A. Priority Inheritance)
Priority Inheritance refers to raising the priority of a low-priority task to the highest priority task waiting for its resources. when a high-priority task is blocked due to waiting for resources, the priority of the resource owner is automatically increased.


B. Priority ceilings)
The priority ceiling refers to raising the priority of a task applying for a resource to the highest priority of all tasks that may access the resource. (This priority is called the priority ceiling of the resource)

Differences between A and B:

Priority Inheritance improves the priority of a resource-occupying task only when the tasks with a low priority are blocked. The priority ceiling increases, regardless of whether the task is blocked or not.

 

1. priority inversion)
Because multi-process resources are shared, the process with the highest priority is blocked by the low-priority process. Instead, the process with the medium priority is executed before the high-priority process, leading to system crash. This is the so-called priority inversion ).

2. Cause
In fact, priority inversion is blocked when a high-priority task (assumed as a) accesses resources occupied by a low-priority task (assumed as C. at this time, when there are tasks with a higher priority than (c) that occupy resources, and tasks with a lower priority than (B) of the blocked task (, A task that occupies a resource is suspended (the occupied resource is still occupied). Because the priority of a task that occupies the resource is very low, it may be suspended by another task all the time. the resources it occupies cannot be released, which causes task a to be unable to execute. tasks with lower priority can be executed.

Therefore, a solution is to increase the priority of a resource-consuming task, so that it can be executed normally, and then release the resource so that task a can obtain the resource and execute it normally.

3. solution (Priority Inheritance/priority ceiling)
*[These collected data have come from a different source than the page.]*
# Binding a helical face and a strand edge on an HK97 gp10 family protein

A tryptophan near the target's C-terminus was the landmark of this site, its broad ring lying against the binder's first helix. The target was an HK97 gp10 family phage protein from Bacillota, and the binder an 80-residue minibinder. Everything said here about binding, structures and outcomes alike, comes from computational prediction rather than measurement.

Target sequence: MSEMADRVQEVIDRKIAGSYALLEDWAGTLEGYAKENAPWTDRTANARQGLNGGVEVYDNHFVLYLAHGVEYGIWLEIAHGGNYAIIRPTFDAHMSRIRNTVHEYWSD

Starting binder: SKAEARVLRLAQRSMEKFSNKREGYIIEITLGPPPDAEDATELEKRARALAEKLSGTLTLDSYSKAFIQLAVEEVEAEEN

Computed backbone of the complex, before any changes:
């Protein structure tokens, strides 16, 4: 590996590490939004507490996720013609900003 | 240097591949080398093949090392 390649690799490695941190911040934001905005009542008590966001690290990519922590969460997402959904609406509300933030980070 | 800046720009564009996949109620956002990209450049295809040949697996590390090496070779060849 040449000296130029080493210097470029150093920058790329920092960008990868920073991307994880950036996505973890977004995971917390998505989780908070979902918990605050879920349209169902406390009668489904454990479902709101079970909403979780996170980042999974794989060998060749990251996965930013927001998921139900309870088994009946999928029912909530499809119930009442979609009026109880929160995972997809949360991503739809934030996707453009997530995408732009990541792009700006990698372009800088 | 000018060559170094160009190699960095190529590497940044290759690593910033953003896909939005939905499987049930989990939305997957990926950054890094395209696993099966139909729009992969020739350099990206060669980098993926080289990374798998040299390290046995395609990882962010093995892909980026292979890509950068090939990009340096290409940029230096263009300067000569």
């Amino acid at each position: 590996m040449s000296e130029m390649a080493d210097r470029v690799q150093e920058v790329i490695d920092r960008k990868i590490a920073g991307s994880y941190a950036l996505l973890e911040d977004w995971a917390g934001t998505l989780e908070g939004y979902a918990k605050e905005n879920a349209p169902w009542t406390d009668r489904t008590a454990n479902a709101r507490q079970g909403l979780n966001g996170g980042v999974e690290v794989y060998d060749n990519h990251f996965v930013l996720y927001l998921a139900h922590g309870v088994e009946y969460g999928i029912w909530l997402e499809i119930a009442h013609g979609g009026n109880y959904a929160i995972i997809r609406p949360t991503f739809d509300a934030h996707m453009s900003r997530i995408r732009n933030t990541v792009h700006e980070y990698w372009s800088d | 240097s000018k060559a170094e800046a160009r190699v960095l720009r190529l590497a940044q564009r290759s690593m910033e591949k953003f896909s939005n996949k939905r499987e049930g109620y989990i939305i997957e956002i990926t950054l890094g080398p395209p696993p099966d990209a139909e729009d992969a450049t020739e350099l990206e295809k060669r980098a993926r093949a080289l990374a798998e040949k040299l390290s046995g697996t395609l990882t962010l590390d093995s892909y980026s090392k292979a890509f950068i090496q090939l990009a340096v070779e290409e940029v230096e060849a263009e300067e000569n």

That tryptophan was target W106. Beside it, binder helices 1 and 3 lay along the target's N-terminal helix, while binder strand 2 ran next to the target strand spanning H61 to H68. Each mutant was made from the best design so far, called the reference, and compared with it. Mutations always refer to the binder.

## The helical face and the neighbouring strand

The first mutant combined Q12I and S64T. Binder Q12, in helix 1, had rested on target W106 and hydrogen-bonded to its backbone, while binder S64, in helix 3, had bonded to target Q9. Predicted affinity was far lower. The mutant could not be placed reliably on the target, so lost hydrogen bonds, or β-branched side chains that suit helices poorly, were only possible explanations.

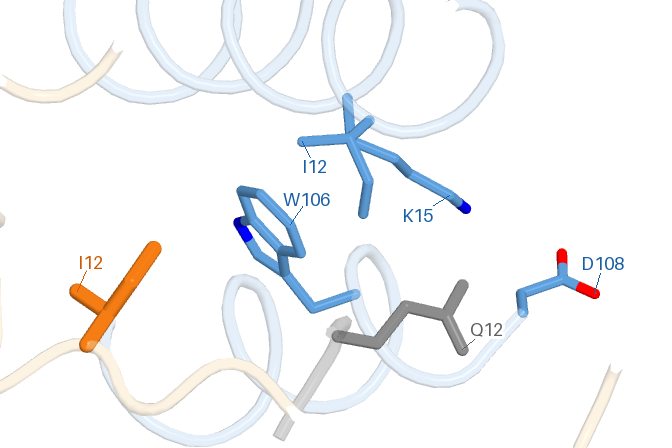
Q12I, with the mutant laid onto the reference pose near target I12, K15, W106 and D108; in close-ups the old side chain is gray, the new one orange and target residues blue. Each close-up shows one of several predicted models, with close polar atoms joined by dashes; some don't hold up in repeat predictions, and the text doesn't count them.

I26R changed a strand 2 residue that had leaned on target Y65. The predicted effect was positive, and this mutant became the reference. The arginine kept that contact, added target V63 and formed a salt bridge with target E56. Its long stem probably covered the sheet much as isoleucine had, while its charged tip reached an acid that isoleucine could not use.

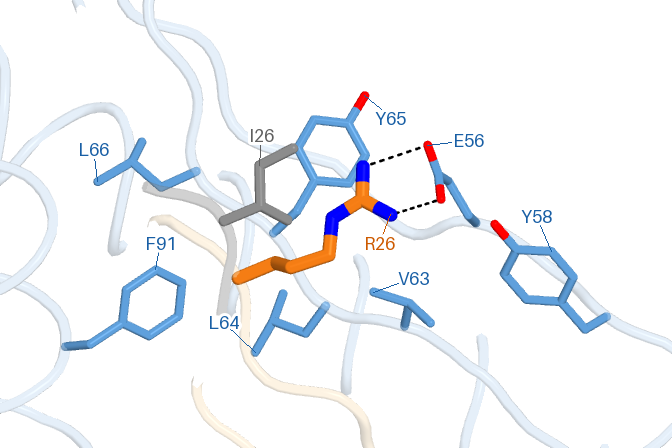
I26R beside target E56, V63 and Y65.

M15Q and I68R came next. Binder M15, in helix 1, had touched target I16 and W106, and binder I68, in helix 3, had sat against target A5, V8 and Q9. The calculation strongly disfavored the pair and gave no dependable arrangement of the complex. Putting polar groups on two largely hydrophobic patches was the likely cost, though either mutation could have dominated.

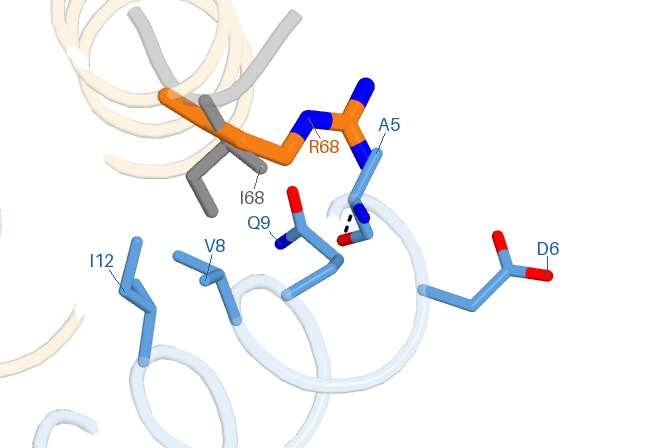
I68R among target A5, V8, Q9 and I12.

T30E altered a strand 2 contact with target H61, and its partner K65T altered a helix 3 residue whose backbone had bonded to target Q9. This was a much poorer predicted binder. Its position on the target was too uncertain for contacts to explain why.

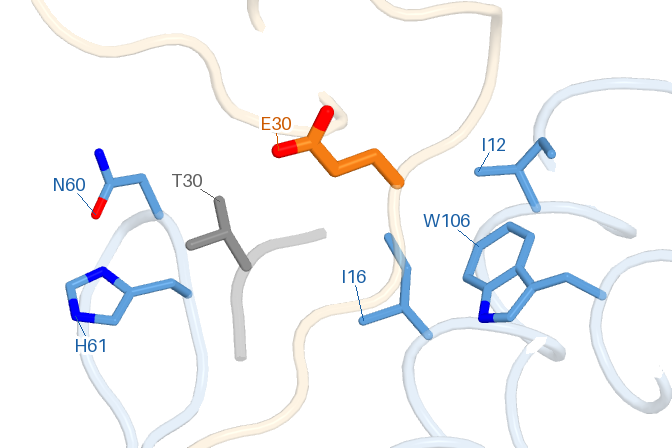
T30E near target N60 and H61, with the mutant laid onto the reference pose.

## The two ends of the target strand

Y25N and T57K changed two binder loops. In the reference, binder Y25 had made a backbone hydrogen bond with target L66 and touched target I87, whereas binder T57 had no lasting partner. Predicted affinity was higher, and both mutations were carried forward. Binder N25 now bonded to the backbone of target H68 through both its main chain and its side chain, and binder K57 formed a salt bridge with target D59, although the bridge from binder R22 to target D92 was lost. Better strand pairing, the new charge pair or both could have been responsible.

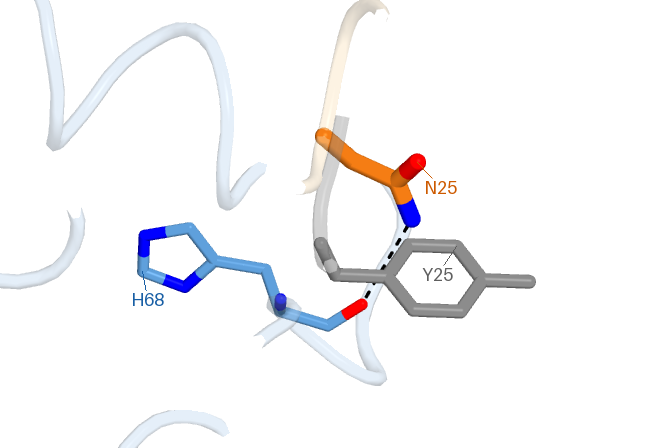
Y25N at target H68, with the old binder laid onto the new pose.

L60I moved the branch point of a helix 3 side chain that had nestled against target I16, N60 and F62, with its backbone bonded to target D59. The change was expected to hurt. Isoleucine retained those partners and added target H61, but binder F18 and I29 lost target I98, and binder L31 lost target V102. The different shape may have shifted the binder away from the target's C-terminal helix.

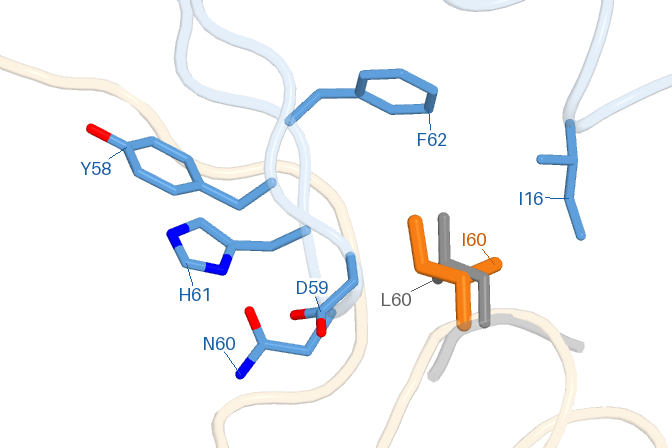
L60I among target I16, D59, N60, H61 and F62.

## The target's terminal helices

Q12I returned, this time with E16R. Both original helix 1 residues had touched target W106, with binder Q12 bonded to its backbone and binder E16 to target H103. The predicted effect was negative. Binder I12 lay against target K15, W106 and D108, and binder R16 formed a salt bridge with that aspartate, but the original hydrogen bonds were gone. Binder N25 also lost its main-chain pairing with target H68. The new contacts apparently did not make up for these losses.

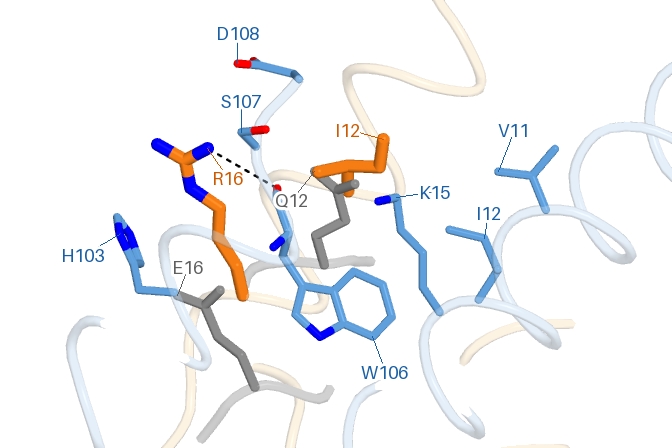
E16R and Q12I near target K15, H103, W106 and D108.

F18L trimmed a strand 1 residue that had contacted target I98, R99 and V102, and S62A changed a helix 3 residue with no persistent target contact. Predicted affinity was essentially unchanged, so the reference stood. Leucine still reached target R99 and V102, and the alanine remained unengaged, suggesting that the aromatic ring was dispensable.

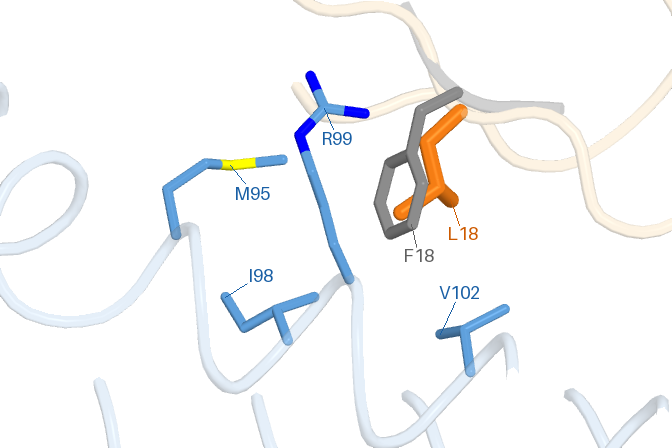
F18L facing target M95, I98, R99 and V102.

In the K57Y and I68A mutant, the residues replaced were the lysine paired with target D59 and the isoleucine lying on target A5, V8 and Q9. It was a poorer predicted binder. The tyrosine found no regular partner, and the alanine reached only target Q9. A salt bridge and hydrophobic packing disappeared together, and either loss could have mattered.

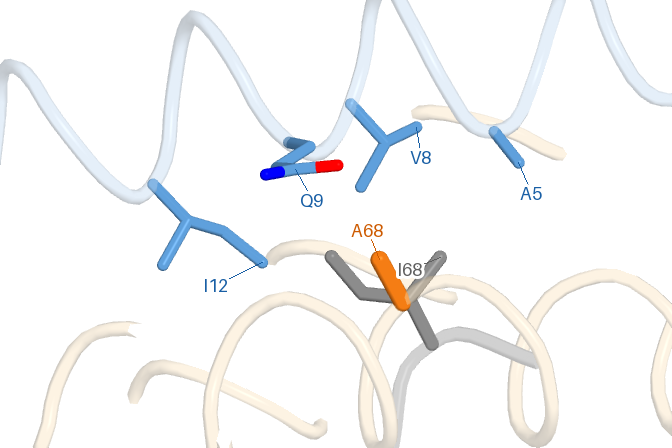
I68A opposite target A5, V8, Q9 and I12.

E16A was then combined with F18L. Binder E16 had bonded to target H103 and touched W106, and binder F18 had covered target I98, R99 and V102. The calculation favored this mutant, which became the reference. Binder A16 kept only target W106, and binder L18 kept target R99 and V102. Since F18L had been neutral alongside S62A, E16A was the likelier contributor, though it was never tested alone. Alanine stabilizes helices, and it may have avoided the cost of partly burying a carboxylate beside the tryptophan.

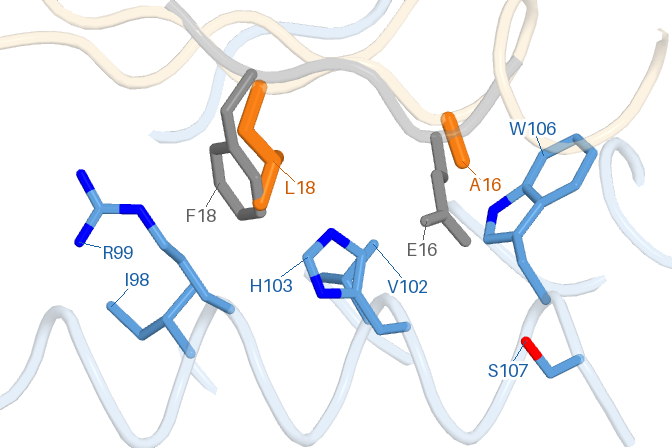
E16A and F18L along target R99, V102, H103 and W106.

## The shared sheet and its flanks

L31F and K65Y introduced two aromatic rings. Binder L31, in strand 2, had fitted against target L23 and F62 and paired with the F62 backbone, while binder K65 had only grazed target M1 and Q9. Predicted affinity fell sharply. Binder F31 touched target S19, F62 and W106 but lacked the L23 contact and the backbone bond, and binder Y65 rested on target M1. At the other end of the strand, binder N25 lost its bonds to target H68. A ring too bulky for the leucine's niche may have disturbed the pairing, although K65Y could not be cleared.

Currently, there are many ways to reverse the priority. There are two commonly used methods: Priority Inheritance and priority ceilings ).

A. Priority Inheritance)
Priority Inheritance refers to raising the priority of a low-priority task to the highest priority task waiting for its resources. when a high-priority task is blocked due to waiting for resources, the priority of the resource owner is automatically increased.


B. Priority ceilings)
The priority ceiling refers to raising the priority of a task applying for a resource to the highest priority of all tasks that may access the resource. (This priority is called the priority ceiling of the resource)

Differences between A and B:

Priority Inheritance improves the priority of a resource-occupying task only when the tasks with a low priority are blocked. The priority ceiling increases, regardless of whether the task is blocked or not.